Keyakinan ini di bangun di atas filsafat. Diantaranya dalam fisalafat berikut ini:
1. Dalam Filsafat Majusi.
2. Dalam filsafat Babylonia.
3. Dalam filsafat Yunani.
4. Dalam filsafat Hindu dan Budha.
5. Dalam Filsafat Sabiah.
6. Dalam filsafat Mesir Kuno.
SEBAGAI CONTOH, DALAM FILSAFAT MAJUSI [AGAMA PEMUJA API]
Kepercayaan bahwa orang saleh / orang suci jika sudah mati akan naik ke martabat yang sangat tinggi atau mencapai tingkat kesempurnaan serta berkeyakinan bahwa berdoa kepadanya atau dengan perantaraannya setelah kematiannya jauh lebih mustajab dari pada semasa hidupnya adalah bagian dari kepercayaan agama Majusi agama pemuja api, dupa dan kemenyan.
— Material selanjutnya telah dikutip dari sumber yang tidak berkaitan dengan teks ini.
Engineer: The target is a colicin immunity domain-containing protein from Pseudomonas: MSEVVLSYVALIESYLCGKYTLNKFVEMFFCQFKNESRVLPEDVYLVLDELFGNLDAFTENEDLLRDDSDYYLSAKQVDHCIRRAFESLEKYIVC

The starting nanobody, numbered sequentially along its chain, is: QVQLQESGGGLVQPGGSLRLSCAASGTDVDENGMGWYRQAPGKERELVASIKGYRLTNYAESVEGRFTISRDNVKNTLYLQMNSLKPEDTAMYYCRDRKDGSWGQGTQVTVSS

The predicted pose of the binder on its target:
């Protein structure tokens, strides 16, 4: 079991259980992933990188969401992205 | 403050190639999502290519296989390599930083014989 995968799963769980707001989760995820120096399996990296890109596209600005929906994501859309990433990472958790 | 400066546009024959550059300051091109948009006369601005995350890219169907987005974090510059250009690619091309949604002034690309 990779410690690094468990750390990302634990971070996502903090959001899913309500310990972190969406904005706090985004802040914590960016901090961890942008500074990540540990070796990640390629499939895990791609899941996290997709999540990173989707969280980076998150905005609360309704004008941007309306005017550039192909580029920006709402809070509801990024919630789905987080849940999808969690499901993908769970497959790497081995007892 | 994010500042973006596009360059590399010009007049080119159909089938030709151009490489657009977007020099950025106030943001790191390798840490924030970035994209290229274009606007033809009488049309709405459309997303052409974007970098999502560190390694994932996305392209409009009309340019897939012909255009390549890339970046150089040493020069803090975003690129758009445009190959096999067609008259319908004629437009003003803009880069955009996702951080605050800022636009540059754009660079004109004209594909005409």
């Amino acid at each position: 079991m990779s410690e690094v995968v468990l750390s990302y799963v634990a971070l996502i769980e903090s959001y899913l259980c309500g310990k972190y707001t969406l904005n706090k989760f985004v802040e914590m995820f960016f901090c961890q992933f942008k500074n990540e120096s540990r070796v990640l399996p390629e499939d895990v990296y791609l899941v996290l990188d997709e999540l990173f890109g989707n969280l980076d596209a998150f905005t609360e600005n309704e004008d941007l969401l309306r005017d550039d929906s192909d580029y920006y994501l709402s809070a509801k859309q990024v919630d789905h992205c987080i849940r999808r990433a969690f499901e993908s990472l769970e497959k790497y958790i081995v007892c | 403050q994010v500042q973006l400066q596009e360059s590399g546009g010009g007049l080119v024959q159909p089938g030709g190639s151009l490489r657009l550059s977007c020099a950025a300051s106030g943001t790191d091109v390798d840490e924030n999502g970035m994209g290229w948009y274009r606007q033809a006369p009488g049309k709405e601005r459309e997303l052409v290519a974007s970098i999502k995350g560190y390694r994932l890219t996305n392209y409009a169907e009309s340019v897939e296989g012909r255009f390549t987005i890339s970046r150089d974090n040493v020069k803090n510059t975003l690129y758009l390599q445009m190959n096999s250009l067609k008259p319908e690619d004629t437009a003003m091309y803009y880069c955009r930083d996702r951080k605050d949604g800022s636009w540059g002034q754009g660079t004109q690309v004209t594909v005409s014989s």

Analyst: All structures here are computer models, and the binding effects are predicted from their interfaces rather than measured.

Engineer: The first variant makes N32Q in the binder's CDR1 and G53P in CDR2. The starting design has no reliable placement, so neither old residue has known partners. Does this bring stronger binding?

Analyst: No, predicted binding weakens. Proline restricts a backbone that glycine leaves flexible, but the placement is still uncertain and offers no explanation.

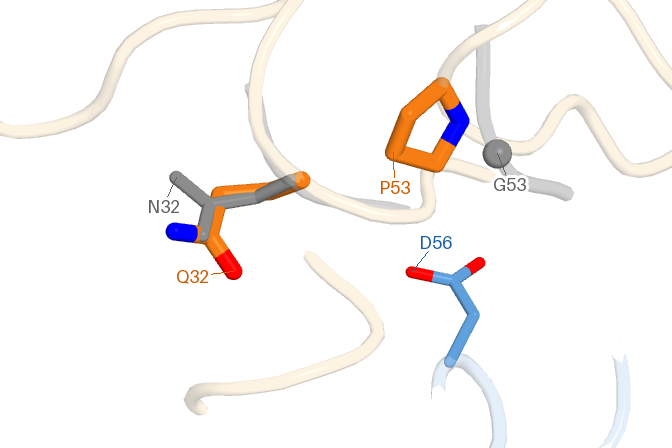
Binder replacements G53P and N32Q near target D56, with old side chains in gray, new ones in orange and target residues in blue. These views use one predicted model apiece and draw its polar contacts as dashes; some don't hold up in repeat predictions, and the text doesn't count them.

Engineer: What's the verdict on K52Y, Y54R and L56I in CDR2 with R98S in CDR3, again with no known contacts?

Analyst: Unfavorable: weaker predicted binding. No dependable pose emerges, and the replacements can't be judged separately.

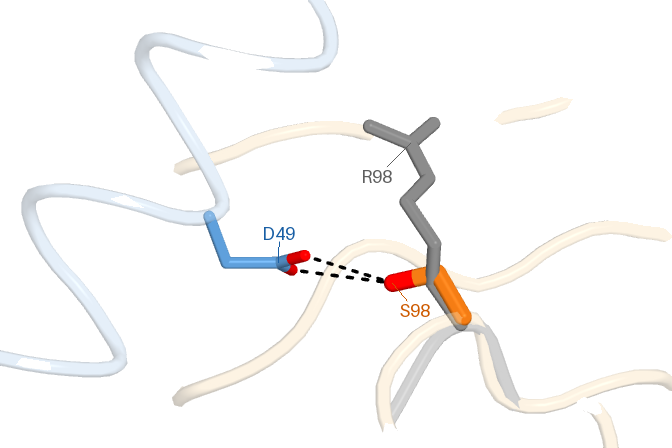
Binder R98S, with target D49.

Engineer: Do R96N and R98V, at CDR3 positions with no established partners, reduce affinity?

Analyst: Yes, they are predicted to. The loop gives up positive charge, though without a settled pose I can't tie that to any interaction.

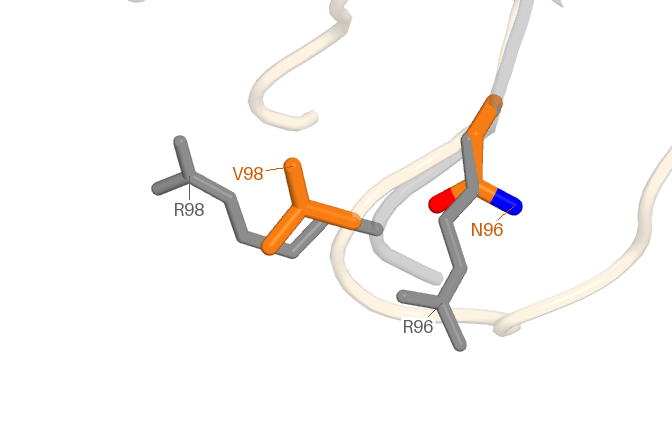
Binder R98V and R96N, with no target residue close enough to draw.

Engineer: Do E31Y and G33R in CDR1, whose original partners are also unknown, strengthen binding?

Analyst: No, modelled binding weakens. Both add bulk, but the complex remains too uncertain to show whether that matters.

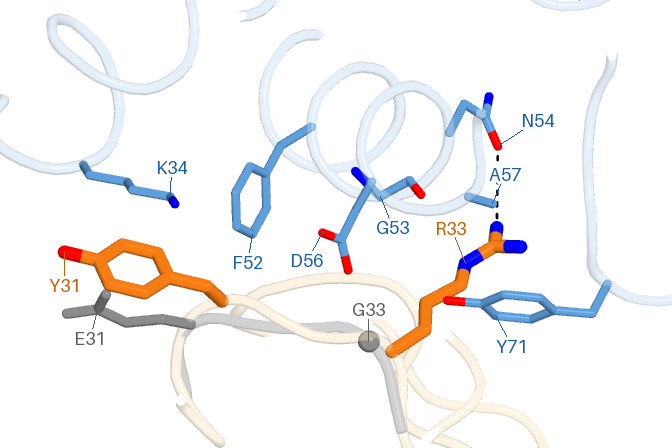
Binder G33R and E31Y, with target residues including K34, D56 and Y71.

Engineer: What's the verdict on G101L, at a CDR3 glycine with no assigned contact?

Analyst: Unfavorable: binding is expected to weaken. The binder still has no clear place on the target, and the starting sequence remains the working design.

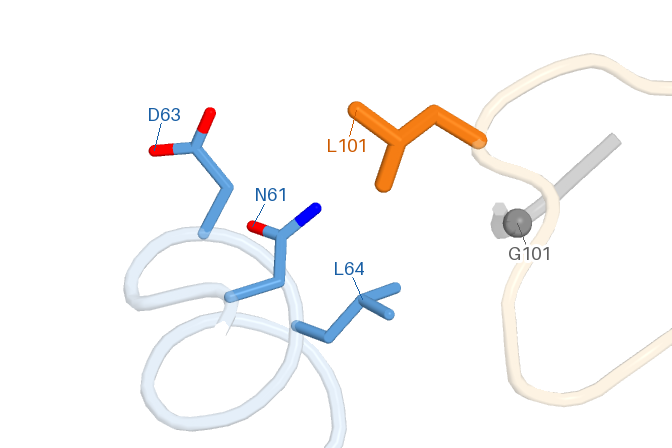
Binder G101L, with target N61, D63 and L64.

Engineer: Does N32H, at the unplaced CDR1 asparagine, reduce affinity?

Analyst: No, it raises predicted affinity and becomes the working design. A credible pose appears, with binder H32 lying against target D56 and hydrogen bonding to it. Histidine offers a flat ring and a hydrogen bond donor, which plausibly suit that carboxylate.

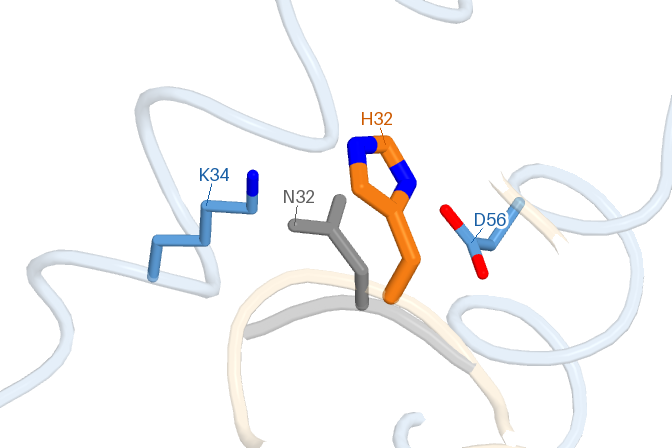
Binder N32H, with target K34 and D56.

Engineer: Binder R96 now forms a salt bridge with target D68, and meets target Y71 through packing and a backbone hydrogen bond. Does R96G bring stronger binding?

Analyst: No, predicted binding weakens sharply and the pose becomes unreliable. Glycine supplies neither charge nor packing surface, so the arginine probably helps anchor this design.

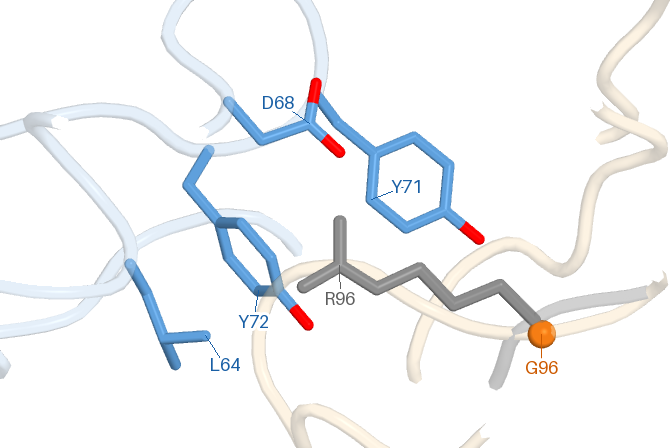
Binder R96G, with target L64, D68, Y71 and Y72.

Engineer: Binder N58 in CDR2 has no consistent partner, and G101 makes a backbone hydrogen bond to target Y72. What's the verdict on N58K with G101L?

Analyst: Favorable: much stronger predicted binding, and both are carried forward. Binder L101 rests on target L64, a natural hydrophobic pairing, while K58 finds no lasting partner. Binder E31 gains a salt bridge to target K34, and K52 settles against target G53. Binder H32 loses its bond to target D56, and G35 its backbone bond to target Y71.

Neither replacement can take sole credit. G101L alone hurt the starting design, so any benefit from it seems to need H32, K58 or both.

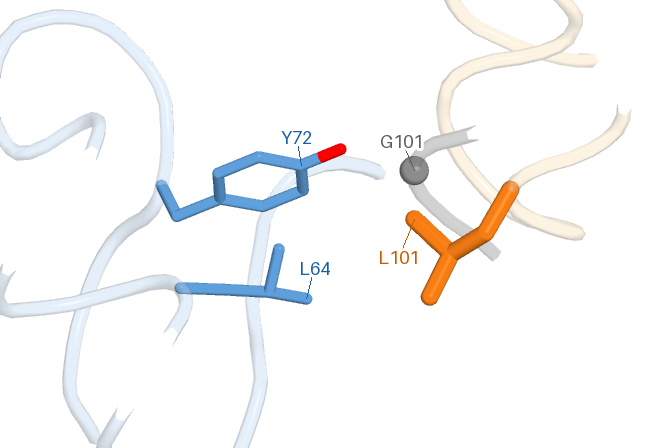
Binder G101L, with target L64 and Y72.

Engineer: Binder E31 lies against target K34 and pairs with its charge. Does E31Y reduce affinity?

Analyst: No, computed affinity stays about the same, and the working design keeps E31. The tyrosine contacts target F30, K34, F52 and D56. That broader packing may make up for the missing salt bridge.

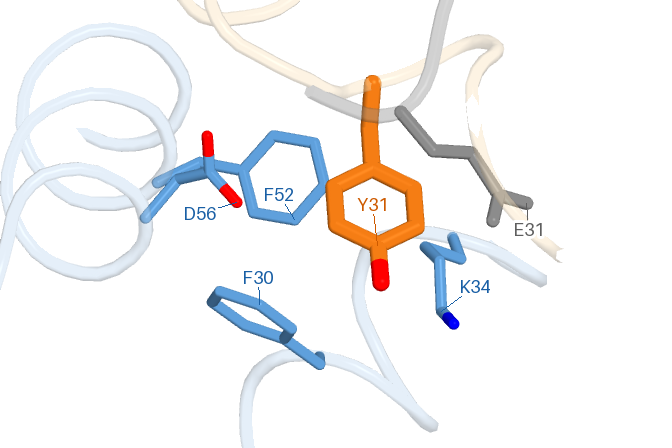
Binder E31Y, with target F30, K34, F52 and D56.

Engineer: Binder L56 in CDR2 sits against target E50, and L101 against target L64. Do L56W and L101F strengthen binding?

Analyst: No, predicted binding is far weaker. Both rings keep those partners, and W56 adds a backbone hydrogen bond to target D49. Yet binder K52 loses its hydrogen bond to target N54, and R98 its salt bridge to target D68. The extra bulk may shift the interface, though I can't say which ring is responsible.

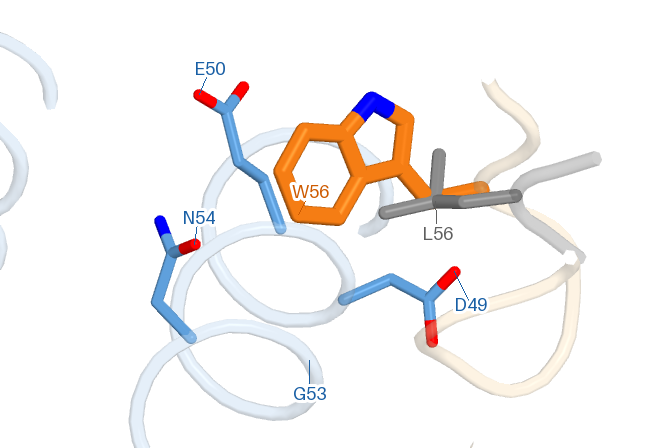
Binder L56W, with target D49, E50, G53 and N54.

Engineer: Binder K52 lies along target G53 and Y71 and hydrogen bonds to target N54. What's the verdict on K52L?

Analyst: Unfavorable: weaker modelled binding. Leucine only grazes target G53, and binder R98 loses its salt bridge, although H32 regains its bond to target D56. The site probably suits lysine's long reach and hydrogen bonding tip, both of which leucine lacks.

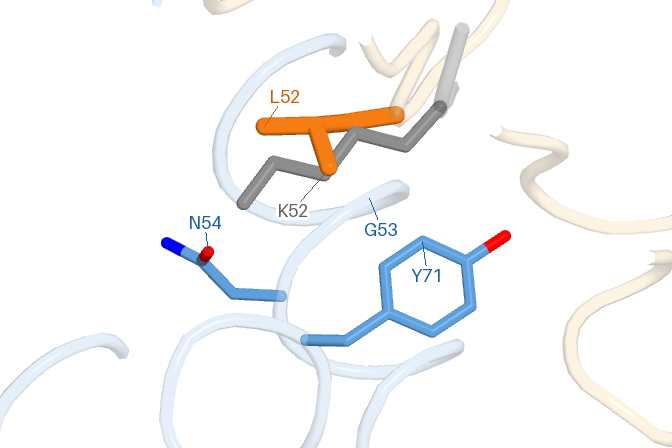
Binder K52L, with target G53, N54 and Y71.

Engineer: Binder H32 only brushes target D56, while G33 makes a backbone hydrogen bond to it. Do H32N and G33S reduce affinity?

Mereka berkeyakinan bahwa hakikat awal kehidupan di dunia itu adalah percampuran dua unsur terang dan gelap, cahaya dan kegelapan, baik dan buruk. Maka kematian itu pada hakikatnya adalah berlepas dirinya sang cahaya dari kegelapan, berlepas dirinya sanga kebaikan dari segala kejahatan dan keburukan. Sementara beramal kebajikan di dunia merupakan salah satu cara membebaskan diri dari pengaruh unsur negatif kegelapan.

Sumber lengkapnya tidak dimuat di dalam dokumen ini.